Soviet radar calibration satellite

Kosmos 393 (Космос 393 meaning Cosmos 393), known before launch as DS-P1-Yu No.34, was a Soviet satellite which was launched in 1971 as part of the Dnepropetrovsk Sputnik programme. It was a 325 kg spacecraft, which was built by the Yuzhnoye Design Bureau, and was used as a radar calibration target for anti-ballistic missile tests.

== Launch ==
Kosmos 393 was successfully launched into low Earth orbit on 26 January 1971, with the rocket lifting off at 12:44:33 UTC. The launch took place from Site 133/1 at the Plesetsk Cosmodrome, and used a Kosmos-2I 63SM carrier rocket.

== Orbit ==
Upon reaching orbit, it was assigned its Kosmos designation, and received the International Designator 1971-007A.
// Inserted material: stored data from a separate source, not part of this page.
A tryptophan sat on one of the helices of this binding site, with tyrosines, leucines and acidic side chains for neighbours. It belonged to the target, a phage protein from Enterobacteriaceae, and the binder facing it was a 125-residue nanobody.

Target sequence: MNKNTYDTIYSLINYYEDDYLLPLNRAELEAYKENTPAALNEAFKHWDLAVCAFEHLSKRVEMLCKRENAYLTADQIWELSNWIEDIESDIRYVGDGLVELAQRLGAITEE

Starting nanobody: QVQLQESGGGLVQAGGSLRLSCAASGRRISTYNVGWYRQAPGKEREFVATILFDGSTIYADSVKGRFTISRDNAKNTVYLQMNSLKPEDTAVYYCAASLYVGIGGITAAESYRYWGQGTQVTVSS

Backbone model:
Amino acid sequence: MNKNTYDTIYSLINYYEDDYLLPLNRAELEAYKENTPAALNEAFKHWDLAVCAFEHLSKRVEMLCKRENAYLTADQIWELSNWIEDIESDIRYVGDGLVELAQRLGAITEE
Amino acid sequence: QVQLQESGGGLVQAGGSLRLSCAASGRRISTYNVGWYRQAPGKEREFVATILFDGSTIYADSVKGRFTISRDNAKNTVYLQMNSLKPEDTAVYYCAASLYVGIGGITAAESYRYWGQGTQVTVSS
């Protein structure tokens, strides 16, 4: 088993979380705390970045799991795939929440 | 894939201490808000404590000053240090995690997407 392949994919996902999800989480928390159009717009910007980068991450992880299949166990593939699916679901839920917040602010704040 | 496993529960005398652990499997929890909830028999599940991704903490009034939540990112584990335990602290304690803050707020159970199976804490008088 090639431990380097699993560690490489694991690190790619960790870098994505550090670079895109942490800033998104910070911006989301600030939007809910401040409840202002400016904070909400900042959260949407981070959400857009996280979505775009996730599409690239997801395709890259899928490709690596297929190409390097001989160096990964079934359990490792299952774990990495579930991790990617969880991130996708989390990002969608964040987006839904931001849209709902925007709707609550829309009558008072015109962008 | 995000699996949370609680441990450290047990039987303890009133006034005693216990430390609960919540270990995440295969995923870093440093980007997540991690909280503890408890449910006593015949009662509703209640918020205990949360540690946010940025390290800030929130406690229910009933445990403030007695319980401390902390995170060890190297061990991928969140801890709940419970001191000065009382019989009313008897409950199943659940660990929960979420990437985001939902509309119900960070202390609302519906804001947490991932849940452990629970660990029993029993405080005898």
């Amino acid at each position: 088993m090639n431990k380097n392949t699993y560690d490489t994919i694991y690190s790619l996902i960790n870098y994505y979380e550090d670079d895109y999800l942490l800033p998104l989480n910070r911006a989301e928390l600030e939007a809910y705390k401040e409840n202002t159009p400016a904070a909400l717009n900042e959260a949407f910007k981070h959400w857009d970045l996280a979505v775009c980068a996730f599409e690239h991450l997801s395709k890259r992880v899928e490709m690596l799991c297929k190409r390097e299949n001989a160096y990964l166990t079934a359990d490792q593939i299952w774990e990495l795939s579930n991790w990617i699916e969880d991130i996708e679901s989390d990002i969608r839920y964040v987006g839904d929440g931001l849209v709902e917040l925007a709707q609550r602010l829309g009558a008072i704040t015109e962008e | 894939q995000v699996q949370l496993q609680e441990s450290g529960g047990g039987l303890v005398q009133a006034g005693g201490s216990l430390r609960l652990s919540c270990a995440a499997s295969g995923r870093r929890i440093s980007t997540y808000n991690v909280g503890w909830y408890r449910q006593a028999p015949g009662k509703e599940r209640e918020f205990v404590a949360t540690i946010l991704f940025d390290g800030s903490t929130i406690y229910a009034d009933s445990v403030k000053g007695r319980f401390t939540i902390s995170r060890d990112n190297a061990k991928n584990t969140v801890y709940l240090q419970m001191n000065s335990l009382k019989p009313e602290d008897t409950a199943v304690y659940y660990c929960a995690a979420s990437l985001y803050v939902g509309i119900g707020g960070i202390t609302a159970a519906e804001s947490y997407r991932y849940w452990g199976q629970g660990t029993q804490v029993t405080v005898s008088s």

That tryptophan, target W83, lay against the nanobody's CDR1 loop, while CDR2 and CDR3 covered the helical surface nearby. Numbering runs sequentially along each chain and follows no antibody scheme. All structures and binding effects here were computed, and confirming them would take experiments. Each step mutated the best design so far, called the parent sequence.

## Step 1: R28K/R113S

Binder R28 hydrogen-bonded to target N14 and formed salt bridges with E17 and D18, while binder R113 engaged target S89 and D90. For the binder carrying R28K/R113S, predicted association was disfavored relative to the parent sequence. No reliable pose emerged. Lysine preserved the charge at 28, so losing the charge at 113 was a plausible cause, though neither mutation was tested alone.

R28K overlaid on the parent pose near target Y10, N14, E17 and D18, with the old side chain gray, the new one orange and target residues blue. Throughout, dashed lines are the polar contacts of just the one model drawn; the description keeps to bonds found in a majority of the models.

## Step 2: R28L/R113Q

Kosmos 393 was the thirty-ninth of seventy nine DS-P1-Yu satellites to be launched, and the thirty-sixth of seventy two to successfully reach orbit. It was operated in an orbit with a perigee of 263 km, an apogee of 451 km, 71 degrees of inclination, and an orbital period of 91.7 minutes. It remained in orbit until it decayed and reentered the atmosphere on 16 June 1971.